King doping decision 'peculiar' and unexpected - USEF

October 9, 2008

by Joanie Morris

The United States Equestrian Federation says the decision on the positive medication test of Mythilus, Courtney King-Dye's dressage horse was unexpected and "peculiar".

The US dressage team and the USEF received the decision on September 22 from the FEI Tribunal, which meant the disqualification of King-Dye and the entire US dressage team from its fourth place at the Olympic Games.

Mythilus tested positive for the medication Felbinac after the Dressage Individual Grand Prix Freestyle portion of the Olympic Games. Felbinac is a non-steroidal anti-inflammatory drug (NSAID) and used on humans to treat ailments such as rheumatoid arthritis. Felbinac is classified as a "Medication A", not a drug by the FEI. It is not approved for use by the FDA nor is it manufactured in the United States but it is used in the Far East and China. It is used topically and is therefore easily absorbed through the skin, the USEF said.
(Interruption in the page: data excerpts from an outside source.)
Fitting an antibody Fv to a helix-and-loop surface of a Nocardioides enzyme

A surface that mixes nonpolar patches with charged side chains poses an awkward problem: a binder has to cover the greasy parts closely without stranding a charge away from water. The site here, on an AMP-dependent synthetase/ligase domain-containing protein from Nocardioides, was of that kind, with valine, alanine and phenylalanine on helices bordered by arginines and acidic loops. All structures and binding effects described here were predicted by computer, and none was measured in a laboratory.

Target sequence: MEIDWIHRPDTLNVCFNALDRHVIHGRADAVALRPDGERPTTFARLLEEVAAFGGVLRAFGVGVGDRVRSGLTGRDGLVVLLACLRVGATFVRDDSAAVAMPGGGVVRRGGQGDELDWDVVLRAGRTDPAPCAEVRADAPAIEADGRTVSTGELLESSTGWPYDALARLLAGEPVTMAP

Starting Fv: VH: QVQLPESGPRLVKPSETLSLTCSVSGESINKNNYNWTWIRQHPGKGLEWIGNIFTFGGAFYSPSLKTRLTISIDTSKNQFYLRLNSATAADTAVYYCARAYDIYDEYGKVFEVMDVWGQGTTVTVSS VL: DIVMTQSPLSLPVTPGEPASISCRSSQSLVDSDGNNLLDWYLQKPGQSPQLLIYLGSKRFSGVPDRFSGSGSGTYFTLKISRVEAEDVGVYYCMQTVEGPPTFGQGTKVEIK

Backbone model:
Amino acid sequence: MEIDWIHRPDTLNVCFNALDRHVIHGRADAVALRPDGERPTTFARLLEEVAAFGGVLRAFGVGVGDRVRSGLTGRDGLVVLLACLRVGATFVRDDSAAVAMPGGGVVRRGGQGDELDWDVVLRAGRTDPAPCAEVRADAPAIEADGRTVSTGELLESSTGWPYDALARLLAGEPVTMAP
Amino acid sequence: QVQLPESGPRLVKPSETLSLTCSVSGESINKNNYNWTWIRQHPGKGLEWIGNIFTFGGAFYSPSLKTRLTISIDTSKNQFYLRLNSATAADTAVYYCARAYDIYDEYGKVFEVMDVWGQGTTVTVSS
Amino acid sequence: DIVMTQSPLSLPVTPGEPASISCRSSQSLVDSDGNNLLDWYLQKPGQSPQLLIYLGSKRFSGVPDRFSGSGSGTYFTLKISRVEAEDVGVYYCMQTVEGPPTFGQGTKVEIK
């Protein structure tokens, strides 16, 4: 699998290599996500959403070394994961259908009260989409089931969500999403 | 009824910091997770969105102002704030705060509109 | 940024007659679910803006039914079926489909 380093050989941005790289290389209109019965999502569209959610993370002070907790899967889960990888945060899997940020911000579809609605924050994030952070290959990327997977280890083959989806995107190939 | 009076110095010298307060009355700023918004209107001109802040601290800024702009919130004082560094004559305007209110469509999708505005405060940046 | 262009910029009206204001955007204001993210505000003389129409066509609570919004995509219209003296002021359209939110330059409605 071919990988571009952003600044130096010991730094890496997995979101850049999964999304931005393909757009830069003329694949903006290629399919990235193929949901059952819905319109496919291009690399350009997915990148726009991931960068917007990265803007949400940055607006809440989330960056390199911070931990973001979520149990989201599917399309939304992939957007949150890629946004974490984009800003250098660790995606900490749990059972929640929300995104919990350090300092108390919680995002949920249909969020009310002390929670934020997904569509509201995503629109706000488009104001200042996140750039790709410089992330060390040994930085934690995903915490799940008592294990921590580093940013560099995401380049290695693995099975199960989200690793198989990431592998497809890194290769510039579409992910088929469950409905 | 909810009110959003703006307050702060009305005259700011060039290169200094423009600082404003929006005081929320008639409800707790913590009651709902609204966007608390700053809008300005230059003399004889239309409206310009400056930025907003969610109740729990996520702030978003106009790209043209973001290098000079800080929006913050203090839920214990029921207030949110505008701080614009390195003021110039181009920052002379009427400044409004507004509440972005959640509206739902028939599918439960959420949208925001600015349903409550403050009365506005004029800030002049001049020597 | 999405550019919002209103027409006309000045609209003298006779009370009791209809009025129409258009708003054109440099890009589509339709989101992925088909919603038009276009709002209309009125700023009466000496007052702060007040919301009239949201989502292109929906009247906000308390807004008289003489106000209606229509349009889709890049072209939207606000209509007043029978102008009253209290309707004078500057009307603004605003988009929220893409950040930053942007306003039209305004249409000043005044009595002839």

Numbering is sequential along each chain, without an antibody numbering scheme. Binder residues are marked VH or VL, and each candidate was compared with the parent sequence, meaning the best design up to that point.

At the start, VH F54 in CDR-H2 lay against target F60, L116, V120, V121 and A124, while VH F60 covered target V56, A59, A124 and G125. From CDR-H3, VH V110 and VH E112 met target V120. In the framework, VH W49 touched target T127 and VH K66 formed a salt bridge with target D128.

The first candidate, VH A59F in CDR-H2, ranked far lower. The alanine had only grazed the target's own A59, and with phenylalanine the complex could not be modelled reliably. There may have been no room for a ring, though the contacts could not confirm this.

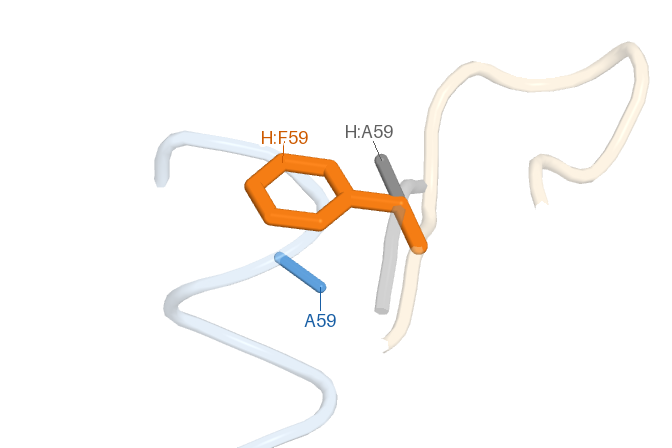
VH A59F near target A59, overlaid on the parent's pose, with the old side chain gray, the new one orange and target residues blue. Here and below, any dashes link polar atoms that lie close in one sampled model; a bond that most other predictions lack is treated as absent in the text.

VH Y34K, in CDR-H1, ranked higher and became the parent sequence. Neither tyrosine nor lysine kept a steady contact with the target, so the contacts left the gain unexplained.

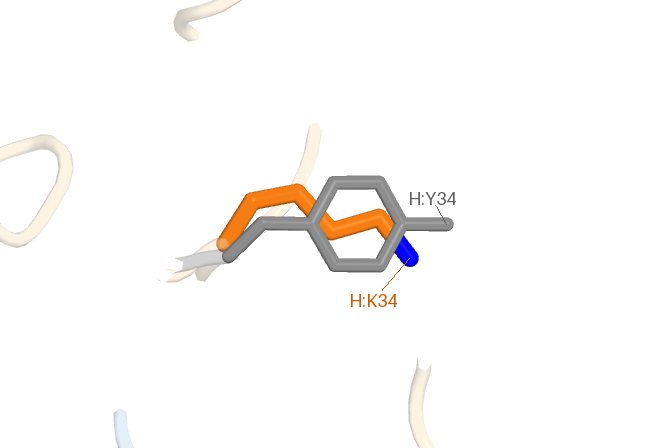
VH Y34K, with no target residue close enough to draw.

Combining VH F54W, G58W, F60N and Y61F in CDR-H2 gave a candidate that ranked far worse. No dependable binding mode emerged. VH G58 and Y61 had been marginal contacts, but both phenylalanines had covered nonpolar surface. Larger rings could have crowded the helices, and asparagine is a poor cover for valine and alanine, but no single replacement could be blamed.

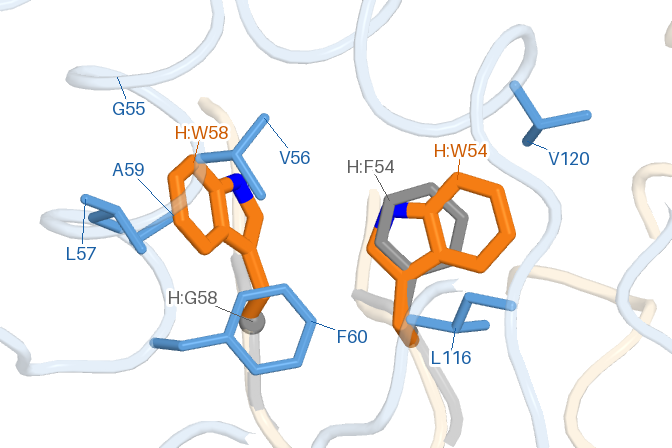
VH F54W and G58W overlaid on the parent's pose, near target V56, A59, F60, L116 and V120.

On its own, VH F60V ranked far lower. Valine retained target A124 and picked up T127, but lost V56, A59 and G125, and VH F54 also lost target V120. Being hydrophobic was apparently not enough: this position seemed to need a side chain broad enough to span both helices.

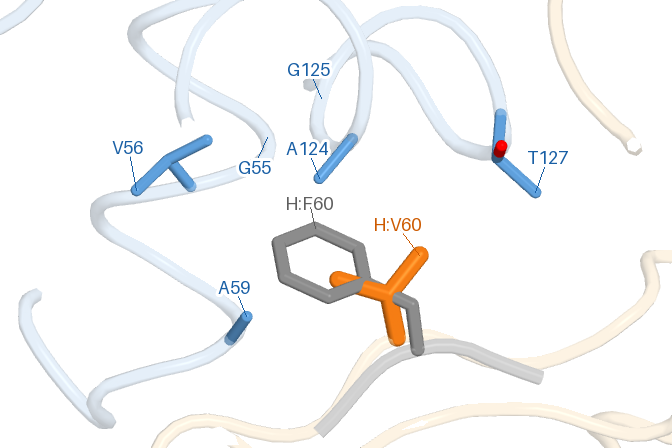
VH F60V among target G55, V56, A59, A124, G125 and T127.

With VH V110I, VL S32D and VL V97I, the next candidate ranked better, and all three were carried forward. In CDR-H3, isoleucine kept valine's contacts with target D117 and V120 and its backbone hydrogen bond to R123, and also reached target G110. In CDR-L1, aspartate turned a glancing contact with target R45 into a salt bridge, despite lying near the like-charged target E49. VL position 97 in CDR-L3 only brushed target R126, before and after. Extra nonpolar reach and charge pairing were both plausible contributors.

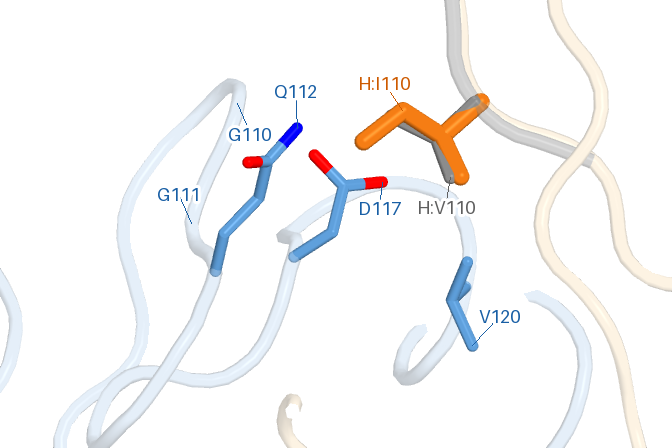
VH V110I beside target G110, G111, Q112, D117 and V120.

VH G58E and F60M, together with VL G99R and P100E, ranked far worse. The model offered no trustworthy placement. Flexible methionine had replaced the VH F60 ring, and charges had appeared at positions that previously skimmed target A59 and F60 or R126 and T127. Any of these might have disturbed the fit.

Courtney King-Dye and Mythilus competing at the 2008 Olympic Games in Hong Kong.
"The USEF understands the FEI's philosophy of fair play and medication-free sport," said John Long CEO of the USEF.

"We have the same commitment here in the United States with our Drugs and Medications program but in this situation; the consequences resulting from a doping violation and a medication contamination are being treated as one and the same. This is not a doping case; the FEI clearly states that in their decision. We stand behind Courtney and our Dressage team and although we recognize the fact that Mythilus tested positive and that is undeniable, the punishment of losing our team placing does not fit these circumstances."

The FEI found in their ruling that: "the Tribunal found the evidence of the Person Responsible (PR) and the US Dressage Team Vet to be credible and believed that neither the PR nor anyone on her behalf or related to the USEF had knowingly administered the medication to the horse. The Tribunal further accepted the PR's and USEF's arguments that they have done almost everything in their power to ensure that no rule violation shall occur. The Tribunal also considered the type of Medication A substance involved and its therapeutic applications, the fact that the same substance may not be considered as a doping substance, the specific circumstances relating to the horse's hospitalization in Hong Kong and the possibility of contamination, the excellent stable management practiced by the US team and measures placed to try and ensure the no horse with prohibited substances participates at the Olympic Games."

The FEI Tribunal's Decision recognizes that it is bound by the constraints of its own rules to where it cannot interpret them to apply them to a case the Tribunal itself says could be a result of accidental contamination.

The FEI has a strict liability policy in regards to doping and medication violations which means that: no intention is required in order to establish a doping or a medication rule violation. The mere presence of a prohibited substance in the horse's systems is sufficient. Additionally, the FEI is not required to demonstrate any competitive advantage to the PR resulting from the presence of the drug.

The Mythilus case is peculiar, the USEF says, because the Tribunal states in its finding that "Dr Wan, testifying on behalf of the FEI, accepted that accidental contact of Felbinac with a horse's skin could result in a positive finding and that the Tribunal found the evidence of the PR and the US Dressage Team Vet to be credible and believed that neither the PR nor anyone on her behalf or related to the USEF had knowingly administered the medication to the horse."

"The fact is: the FEI has to punish me according the FEI rule book because I cannot prove where the medication came from. I can't prove it because I don't know," King-Dye said on September 23, 2008.

"I cannot place blame or resentment anywhere. I think my vet, my groom, my Federation and Team, and I did everything right, carefully and according to the rules. I also think that the FEI and the Tribunal handled the hearing professionally, proficiently, and well. I feel everyone involved did their best to follow the rules and to do the right thing in accordance with their jobs, and I am grateful that the Tribunal clearly acknowledges my innocence.

"They are bound by the wording of a rule, and it is their job to uphold the rules to the letter to the best of their ability. It is my hope that the wording of this rule will be re evaluated. All people who use medications illegally should be punished, but the rules should also provide a way to vindicate a person who has demonstrated clear adherence to the rules and who is simply caught in a strange situation."

Neither King-Dye nor US dressage team veterinarian Dr Richard Mitchell has ever had a positive medication test of a horse in their care.

Neither the USEF nor King-Dye will appeal the Tribunal's decision.